§ **TASK INSTRUCTIONS**: Report all lines in the records that hold the string "What".

Data entries
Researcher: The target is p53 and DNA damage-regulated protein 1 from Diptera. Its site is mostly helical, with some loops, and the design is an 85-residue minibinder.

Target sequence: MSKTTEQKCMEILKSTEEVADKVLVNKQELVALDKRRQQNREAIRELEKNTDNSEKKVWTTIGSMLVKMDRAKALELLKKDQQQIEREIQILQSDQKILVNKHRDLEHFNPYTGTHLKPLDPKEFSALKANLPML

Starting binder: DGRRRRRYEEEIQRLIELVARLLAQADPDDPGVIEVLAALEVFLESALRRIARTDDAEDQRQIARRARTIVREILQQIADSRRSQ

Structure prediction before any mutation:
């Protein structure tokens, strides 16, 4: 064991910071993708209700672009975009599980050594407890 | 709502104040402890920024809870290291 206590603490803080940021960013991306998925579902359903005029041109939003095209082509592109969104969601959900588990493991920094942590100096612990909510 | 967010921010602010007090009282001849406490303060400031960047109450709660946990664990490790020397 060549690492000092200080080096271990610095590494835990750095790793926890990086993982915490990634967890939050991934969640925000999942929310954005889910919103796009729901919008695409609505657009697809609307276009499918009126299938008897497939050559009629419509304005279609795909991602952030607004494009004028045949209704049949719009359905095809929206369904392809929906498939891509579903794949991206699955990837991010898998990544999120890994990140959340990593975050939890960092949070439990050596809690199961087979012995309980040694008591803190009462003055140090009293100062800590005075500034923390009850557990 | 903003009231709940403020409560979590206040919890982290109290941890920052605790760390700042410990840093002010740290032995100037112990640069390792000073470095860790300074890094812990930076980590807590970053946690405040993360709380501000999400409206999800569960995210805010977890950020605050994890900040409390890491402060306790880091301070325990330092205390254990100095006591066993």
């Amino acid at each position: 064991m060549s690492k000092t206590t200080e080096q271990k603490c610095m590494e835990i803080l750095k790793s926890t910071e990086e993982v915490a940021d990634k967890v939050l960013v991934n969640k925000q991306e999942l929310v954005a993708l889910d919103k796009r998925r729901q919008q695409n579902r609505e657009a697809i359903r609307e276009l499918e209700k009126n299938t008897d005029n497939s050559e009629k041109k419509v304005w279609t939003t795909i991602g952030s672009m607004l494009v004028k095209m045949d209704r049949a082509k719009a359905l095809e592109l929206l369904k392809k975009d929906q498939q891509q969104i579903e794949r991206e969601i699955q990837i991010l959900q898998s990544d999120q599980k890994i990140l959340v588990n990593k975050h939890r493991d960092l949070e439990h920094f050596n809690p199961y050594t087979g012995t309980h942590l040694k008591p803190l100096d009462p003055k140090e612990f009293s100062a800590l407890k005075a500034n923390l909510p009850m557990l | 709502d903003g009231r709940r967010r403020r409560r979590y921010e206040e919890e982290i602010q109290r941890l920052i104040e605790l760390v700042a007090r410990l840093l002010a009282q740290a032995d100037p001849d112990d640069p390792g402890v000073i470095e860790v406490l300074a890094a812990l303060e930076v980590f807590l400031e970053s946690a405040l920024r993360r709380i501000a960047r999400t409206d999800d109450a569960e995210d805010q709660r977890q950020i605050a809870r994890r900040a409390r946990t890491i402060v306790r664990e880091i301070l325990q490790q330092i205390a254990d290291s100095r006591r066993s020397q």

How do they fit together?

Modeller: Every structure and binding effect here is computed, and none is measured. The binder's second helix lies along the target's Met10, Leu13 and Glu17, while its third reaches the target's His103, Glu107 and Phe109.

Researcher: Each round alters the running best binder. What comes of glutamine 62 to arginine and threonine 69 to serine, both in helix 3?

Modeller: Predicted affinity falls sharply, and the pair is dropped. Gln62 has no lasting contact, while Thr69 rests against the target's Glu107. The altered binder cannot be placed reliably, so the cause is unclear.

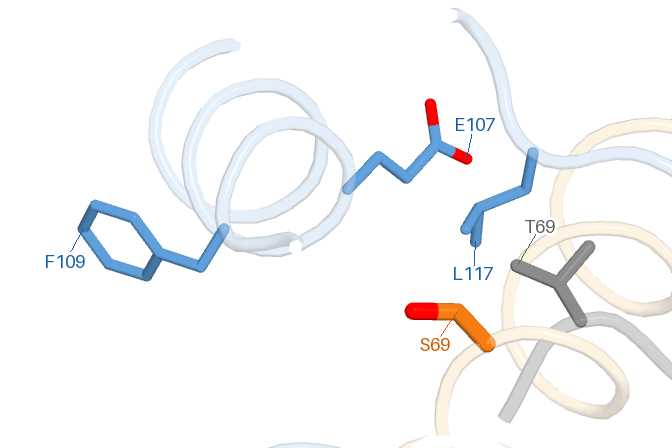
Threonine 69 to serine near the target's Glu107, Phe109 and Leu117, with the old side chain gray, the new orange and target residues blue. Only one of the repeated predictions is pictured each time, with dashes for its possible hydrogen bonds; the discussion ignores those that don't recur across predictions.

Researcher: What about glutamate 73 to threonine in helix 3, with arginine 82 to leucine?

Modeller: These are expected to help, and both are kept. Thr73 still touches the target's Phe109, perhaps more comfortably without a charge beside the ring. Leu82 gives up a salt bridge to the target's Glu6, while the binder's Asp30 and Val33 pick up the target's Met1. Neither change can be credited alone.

§ **TASK SOLUTION**:
Researcher: Each round alters the running best binder. What comes of glutamine 62 to arginine and threonine 69 to serine, both in helix 3?
Researcher: What about glutamate 73 to threonine in helix 3, with arginine 82 to leucine?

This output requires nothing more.